We got to McKay Dee hospital where they were waiting for us. They quickly got an xray and put in an IV (the first time! last time it took us six tries to get a vein). Her heart rate which should be around 120ish was about 200. Her respiratory rate was between 50 and 100 breaths per minute. It should be around 30 (I think. That’s what it is right now). The xray showed a little bit of gunk in the lungs, but not so much that would explain why she was having such difficulty. They decided to move her to Primary Children’s in Salt Lake City- by helicopter.
I’m pretty sure there’s nothing quite as scary as putting your baby in a helicopter and then watch it fly away. I couldn’t do it. I couldn’t stand. As the blades started rotating I thought I was going to pass out. The Lifeflight lady was AMAZING. As I was walking from the helicopter after putting her on, she was running out to leave. She stopped and grabbed me and hugged me tight. She told me to breathe. Just breathe. That everything was going to be okay. That she was going to be fine. So so amazing that someone would be so compassionate to someone who probably looked so pathetic. Not that I didn’t have a right to be, but man. I am an UGLY crier.
Melanie was there. She was there the whole time. When I couldn’t watch them draw blood for cultures because I was getting sick, she was there. When I was sobbing uncontrollably as the chopper was taking off, she was there, crying too. Melanie always seems to be there for things like this. Maybe it’s because she so perfect at handling really tough situations. She was there when Shelby was diagnosed with lymphoma. Or maybe she’s the harbinger of death. Either way, I’m glad she was there.
You know who else made his presence known, too? My dad. He was there. He in his special way let me know that he was aware and was watching.

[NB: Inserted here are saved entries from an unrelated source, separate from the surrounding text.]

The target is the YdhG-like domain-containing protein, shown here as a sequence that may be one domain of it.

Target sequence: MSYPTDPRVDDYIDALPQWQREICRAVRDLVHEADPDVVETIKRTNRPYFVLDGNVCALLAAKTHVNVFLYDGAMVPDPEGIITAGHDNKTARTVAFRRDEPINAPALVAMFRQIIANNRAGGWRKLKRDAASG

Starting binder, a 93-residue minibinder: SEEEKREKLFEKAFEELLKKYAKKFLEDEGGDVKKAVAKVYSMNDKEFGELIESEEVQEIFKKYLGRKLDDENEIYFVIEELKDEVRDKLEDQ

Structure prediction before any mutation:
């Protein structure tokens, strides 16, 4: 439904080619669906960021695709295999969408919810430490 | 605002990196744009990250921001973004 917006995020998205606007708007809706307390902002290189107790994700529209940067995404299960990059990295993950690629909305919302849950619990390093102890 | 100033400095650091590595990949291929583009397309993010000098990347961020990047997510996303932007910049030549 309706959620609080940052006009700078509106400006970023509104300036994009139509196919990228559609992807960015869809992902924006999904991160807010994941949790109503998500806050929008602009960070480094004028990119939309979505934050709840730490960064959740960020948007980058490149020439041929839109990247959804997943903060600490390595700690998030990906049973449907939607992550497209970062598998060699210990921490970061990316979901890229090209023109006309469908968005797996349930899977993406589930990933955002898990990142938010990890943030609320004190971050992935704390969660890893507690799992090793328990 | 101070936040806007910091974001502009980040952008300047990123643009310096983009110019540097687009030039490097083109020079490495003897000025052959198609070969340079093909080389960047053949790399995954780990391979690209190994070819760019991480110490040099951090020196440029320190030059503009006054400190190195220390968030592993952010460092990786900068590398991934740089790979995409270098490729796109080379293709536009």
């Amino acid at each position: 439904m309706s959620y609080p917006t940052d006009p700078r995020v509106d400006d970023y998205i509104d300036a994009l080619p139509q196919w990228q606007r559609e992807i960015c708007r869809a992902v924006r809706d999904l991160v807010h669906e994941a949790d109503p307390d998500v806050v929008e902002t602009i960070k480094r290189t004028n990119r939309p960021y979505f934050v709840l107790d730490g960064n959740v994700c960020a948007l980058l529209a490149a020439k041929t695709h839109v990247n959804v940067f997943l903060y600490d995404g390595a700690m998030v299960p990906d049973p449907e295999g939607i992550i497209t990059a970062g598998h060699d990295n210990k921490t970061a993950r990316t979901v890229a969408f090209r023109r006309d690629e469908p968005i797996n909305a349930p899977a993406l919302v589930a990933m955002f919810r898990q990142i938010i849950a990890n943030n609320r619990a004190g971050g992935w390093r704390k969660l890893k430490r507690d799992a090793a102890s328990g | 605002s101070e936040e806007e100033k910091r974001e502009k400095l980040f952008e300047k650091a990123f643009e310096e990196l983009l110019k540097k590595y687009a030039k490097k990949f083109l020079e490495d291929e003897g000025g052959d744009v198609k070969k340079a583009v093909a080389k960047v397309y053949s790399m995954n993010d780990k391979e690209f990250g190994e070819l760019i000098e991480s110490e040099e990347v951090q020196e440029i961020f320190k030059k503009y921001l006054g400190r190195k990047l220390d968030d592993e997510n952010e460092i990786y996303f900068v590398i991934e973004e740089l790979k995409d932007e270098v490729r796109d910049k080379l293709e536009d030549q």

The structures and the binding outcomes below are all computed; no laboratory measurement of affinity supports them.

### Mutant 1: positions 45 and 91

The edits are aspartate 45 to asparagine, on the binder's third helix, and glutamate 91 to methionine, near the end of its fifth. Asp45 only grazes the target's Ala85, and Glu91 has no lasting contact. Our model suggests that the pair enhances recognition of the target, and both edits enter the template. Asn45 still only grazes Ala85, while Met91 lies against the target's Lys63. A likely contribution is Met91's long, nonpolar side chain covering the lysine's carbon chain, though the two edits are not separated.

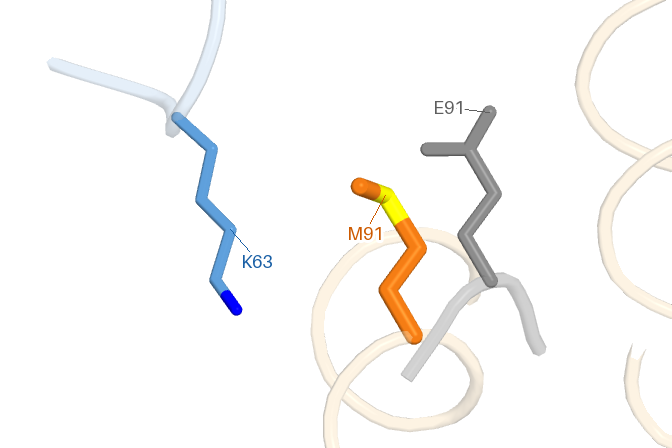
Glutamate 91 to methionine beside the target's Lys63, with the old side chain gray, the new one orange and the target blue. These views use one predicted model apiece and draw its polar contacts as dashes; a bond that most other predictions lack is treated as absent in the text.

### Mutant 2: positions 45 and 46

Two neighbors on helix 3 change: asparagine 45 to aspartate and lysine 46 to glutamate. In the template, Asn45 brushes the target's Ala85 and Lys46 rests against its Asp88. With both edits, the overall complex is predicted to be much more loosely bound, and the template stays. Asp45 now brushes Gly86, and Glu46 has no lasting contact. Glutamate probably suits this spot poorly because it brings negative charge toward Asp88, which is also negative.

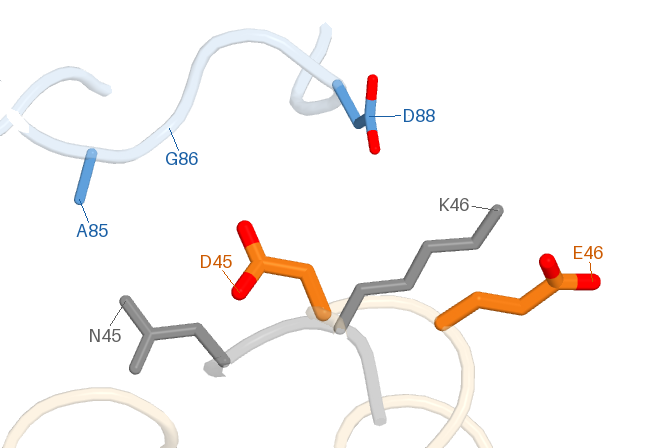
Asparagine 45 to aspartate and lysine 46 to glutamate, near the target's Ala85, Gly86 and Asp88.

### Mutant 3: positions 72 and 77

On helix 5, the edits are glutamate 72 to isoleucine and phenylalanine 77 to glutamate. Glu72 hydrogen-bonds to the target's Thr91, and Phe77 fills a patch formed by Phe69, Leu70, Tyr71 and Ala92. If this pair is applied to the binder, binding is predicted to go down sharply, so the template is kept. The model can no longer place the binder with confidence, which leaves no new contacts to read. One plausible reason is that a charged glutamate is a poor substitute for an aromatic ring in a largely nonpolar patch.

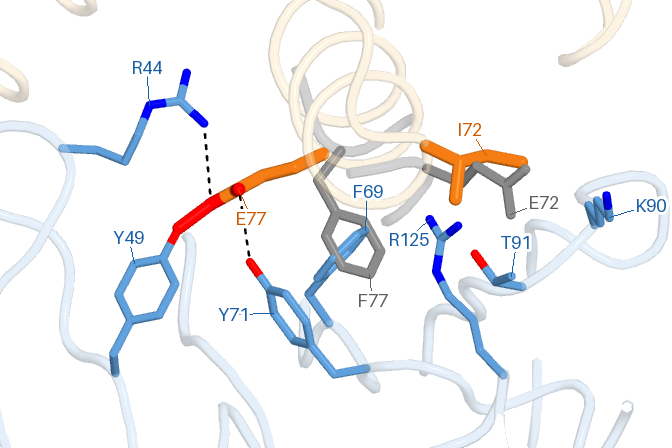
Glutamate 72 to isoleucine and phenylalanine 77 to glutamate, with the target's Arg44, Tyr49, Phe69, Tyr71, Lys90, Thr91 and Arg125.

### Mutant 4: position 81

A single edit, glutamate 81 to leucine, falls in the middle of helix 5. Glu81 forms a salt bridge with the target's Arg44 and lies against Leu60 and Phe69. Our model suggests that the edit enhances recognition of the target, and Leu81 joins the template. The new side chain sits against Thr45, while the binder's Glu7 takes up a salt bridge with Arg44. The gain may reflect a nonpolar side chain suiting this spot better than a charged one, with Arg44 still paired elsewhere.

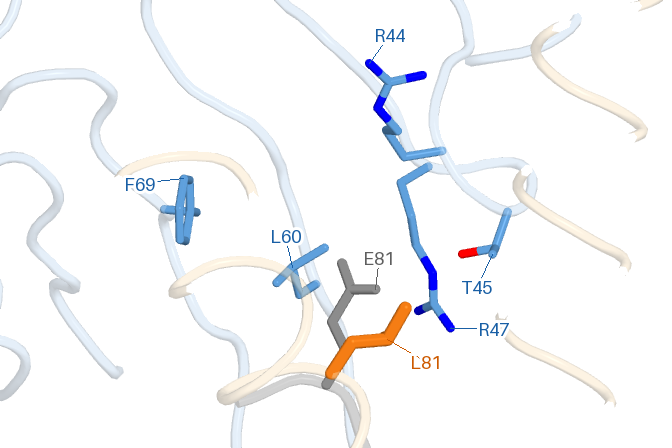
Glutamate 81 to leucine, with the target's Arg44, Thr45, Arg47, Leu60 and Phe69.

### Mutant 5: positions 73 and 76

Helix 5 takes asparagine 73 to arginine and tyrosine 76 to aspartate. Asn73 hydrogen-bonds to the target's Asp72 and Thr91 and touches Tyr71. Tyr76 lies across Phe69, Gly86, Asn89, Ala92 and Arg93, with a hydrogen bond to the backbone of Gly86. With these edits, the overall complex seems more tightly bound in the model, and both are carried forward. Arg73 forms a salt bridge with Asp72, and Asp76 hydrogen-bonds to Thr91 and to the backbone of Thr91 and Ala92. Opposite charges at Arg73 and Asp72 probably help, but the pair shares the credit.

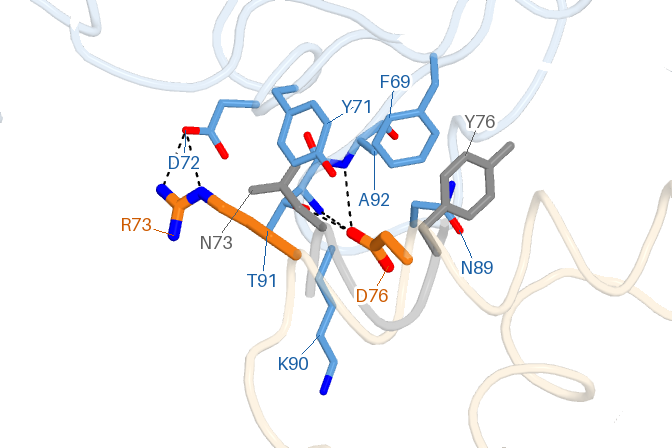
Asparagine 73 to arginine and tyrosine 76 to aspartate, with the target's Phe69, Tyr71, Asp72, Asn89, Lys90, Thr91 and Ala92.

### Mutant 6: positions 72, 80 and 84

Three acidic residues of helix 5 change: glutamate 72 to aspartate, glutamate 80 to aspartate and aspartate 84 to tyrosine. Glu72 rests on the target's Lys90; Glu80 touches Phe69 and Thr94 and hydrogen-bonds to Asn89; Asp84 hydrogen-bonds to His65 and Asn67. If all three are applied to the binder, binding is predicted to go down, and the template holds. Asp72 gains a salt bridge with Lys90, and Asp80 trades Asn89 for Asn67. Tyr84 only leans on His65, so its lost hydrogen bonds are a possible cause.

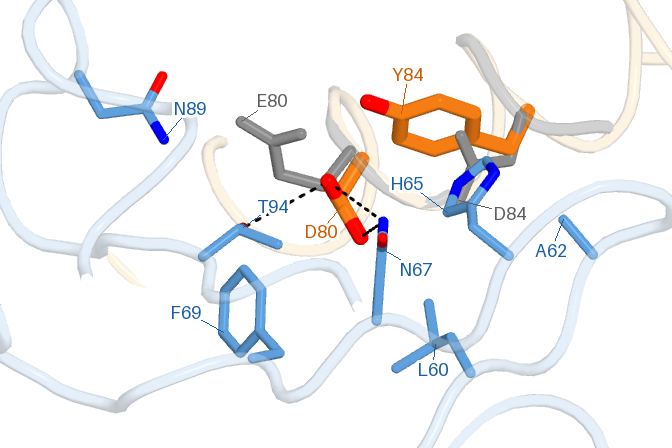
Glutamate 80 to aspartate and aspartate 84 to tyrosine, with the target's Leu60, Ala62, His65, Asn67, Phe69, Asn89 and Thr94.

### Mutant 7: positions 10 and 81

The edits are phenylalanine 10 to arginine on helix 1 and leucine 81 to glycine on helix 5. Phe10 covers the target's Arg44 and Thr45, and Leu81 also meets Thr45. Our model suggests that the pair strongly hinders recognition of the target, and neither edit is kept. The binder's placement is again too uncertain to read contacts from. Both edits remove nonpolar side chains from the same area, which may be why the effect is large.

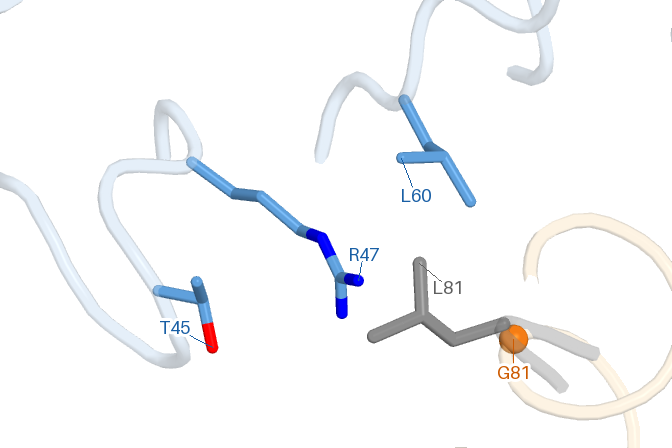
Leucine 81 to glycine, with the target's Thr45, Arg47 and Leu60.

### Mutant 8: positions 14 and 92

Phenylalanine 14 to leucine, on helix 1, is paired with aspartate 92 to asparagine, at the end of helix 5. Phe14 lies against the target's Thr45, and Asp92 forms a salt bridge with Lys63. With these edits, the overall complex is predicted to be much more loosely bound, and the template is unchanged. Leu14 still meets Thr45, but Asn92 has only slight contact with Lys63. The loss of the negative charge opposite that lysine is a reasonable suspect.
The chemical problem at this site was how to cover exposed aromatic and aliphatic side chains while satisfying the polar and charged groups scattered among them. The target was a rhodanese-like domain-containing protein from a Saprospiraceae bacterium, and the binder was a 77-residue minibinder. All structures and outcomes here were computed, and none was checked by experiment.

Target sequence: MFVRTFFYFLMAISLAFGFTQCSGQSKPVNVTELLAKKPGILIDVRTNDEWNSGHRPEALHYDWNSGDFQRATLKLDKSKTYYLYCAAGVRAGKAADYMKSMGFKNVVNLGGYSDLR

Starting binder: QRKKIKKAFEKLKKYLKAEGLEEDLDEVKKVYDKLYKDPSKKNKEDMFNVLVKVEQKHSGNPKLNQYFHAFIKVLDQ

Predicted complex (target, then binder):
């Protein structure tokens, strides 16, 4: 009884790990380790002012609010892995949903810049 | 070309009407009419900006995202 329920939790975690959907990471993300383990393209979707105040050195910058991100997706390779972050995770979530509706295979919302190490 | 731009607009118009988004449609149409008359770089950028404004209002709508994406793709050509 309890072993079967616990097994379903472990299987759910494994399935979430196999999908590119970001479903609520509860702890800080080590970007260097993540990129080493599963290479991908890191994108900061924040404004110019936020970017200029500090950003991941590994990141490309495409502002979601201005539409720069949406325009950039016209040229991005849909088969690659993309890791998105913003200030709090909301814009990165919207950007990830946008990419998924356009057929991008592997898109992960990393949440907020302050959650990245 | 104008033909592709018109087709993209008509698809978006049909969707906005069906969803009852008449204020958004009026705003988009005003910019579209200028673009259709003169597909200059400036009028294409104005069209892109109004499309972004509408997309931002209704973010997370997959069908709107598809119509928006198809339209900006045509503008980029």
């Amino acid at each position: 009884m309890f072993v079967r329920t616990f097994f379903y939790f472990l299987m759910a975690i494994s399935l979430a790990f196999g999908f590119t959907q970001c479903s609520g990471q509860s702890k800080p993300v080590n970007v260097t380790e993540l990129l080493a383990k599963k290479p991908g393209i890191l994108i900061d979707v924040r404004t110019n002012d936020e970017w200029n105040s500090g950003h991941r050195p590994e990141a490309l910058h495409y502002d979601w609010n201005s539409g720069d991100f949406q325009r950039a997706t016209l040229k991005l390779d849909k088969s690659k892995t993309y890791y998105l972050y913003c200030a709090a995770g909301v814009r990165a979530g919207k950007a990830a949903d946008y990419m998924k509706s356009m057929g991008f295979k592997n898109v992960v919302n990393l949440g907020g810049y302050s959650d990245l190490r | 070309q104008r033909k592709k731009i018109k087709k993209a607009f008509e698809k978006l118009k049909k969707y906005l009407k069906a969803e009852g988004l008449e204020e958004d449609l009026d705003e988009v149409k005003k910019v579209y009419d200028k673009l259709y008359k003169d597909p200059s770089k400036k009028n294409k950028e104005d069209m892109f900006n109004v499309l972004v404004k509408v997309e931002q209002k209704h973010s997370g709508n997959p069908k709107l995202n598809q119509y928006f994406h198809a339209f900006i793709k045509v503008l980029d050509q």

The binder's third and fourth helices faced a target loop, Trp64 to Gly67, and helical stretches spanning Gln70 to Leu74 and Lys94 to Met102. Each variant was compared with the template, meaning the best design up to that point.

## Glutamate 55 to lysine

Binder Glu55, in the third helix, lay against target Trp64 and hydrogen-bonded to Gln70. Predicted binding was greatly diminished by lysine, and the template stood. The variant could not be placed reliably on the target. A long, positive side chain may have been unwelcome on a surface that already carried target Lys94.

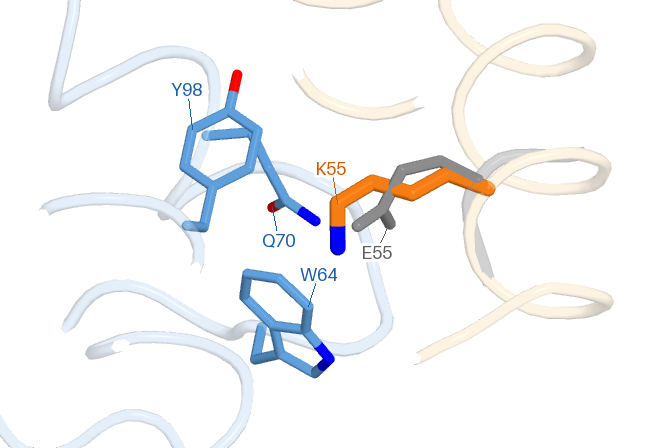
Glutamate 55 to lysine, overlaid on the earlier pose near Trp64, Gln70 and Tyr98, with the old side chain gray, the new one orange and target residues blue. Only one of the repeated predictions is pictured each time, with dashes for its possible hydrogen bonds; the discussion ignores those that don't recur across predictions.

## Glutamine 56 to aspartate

The chopper was up and out of view faster than I had expected. I sat in Melanie’s car willing myself to just breathe. It was tough. I’m not used to being so out of control. I can’t tell you how terrifying it was to think that my daughter was in a freaking BIRD. So sick. So far away. So fast.
Anyways, we got to the hospital and they moved us from the ER to the Pediatric Intensive Care Unit, which is where I am now. They are forcing air into her lungs at 4 liters per whatever right now. She started out at 8, so this is progress. She’s up and around and playing a little and is pretty happy. She hates her nasal cannula and all of the wires and is making good work of pulling them off over and over.
I’ve spent most of the time just holding her. Still so afraid. What would have happened if I hadn’t gone in and checked on her? We could have lost her. It’s too much to think about. So I’m not going to any more.
Lance is here now. Bishop Weist gave us a plane ticket and Heather dropped him off at the airport with an envelope full of cash. She’s going to be so pissed that I wrote that. I don’t care. She deserves to once in a while have people know the things that she does.
The doctors are back. I’ll write more later.